# ABOUT THIS EXERCISE
Copy every line from the records below that holds the word "DIQMTQSPSSLSASVGDRVTITCRASESISYNLSWYQQKPGKAPKLLIYNVNSLLSGVPSRFSGSGSGTDFTLTISSLQPEDFATYYCKQRYYNKDTFGQGTKVEIK".

Stored data entries

= = = =

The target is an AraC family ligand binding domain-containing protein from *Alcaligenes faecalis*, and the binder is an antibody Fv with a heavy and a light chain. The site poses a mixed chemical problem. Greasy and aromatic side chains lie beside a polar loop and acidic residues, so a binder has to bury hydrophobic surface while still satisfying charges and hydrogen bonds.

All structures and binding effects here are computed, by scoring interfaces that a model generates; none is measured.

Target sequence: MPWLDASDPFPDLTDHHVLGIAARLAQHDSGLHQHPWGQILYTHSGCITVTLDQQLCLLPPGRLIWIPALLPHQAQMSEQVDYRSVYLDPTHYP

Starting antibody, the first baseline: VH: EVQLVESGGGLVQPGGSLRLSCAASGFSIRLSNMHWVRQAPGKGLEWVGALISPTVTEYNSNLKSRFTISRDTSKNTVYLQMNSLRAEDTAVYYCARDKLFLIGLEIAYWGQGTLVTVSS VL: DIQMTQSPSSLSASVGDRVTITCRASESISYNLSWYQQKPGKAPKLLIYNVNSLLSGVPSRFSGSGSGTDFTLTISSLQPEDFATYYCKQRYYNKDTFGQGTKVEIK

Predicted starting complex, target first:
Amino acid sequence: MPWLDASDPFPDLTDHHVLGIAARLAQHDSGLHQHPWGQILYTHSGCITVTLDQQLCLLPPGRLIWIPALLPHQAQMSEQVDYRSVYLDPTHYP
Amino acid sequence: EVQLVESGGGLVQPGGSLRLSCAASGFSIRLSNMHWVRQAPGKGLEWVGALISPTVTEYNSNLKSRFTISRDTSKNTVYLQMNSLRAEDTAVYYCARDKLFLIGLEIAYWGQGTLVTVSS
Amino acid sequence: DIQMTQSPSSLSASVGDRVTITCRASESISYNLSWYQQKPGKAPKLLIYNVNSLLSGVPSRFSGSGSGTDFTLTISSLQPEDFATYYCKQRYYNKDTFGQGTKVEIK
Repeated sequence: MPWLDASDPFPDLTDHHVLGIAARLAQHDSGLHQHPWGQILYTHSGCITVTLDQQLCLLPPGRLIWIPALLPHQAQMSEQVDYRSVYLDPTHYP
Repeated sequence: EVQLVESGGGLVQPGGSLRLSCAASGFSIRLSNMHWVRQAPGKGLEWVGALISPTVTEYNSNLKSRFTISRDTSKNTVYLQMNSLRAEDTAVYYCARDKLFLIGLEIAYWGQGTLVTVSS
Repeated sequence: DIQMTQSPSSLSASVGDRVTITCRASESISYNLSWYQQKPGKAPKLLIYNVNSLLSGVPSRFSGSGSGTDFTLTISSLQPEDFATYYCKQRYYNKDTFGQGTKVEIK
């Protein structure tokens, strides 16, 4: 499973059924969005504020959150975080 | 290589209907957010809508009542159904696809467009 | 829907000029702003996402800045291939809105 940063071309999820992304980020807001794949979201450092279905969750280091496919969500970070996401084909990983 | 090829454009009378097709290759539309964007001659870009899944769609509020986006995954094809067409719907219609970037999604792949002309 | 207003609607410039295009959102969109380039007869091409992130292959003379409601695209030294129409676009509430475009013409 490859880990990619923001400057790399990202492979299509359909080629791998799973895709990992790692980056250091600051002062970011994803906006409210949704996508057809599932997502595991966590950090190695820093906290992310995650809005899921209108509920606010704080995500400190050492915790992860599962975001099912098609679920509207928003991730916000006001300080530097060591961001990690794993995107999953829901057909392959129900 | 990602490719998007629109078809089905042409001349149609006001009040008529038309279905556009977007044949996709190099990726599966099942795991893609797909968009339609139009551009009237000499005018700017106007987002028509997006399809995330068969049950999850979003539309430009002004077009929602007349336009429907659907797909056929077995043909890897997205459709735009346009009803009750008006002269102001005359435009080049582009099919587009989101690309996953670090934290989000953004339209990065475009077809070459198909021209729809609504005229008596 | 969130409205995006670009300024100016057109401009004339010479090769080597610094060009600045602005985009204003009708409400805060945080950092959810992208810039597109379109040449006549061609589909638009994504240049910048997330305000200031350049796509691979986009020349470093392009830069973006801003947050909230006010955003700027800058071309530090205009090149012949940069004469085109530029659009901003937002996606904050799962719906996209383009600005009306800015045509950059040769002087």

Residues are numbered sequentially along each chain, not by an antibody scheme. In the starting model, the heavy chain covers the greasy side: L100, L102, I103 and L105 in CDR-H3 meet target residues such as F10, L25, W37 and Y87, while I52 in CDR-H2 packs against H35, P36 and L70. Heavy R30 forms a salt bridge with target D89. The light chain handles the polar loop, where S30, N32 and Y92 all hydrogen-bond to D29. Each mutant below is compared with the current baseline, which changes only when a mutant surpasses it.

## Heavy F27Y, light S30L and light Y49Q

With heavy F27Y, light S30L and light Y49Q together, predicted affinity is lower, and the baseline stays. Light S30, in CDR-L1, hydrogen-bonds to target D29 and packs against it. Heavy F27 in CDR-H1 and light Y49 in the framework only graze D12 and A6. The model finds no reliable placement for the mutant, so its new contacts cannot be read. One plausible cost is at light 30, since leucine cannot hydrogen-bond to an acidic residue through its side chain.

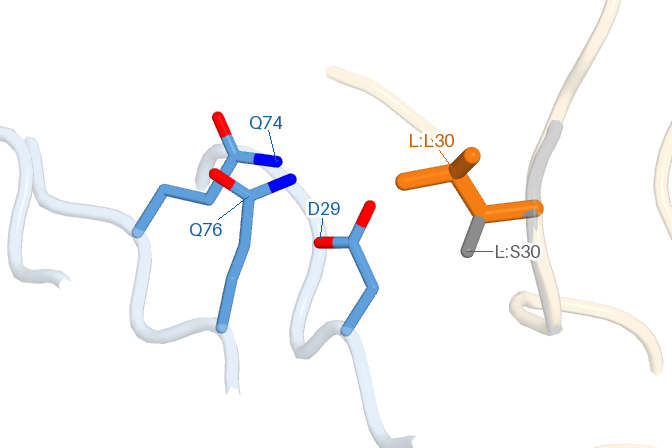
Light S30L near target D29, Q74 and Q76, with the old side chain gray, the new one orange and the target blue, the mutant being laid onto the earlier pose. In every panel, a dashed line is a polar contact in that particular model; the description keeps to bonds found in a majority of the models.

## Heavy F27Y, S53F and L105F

= = = =

# WRITTEN RESPONSE
Starting antibody, the first baseline: VH: EVQLVESGGGLVQPGGSLRLSCAASGFSIRLSNMHWVRQAPGKGLEWVGALISPTVTEYNSNLKSRFTISRDTSKNTVYLQMNSLRAEDTAVYYCARDKLFLIGLEIAYWGQGTLVTVSS VL: DIQMTQSPSSLSASVGDRVTITCRASESISYNLSWYQQKPGKAPKLLIYNVNSLLSGVPSRFSGSGSGTDFTLTISSLQPEDFATYYCKQRYYNKDTFGQGTKVEIK
Amino acid sequence: DIQMTQSPSSLSASVGDRVTITCRASESISYNLSWYQQKPGKAPKLLIYNVNSLLSGVPSRFSGSGSGTDFTLTISSLQPEDFATYYCKQRYYNKDTFGQGTKVEIK
Repeated sequence: DIQMTQSPSSLSASVGDRVTITCRASESISYNLSWYQQKPGKAPKLLIYNVNSLLSGVPSRFSGSGSGTDFTLTISSLQPEDFATYYCKQRYYNKDTFGQGTKVEIK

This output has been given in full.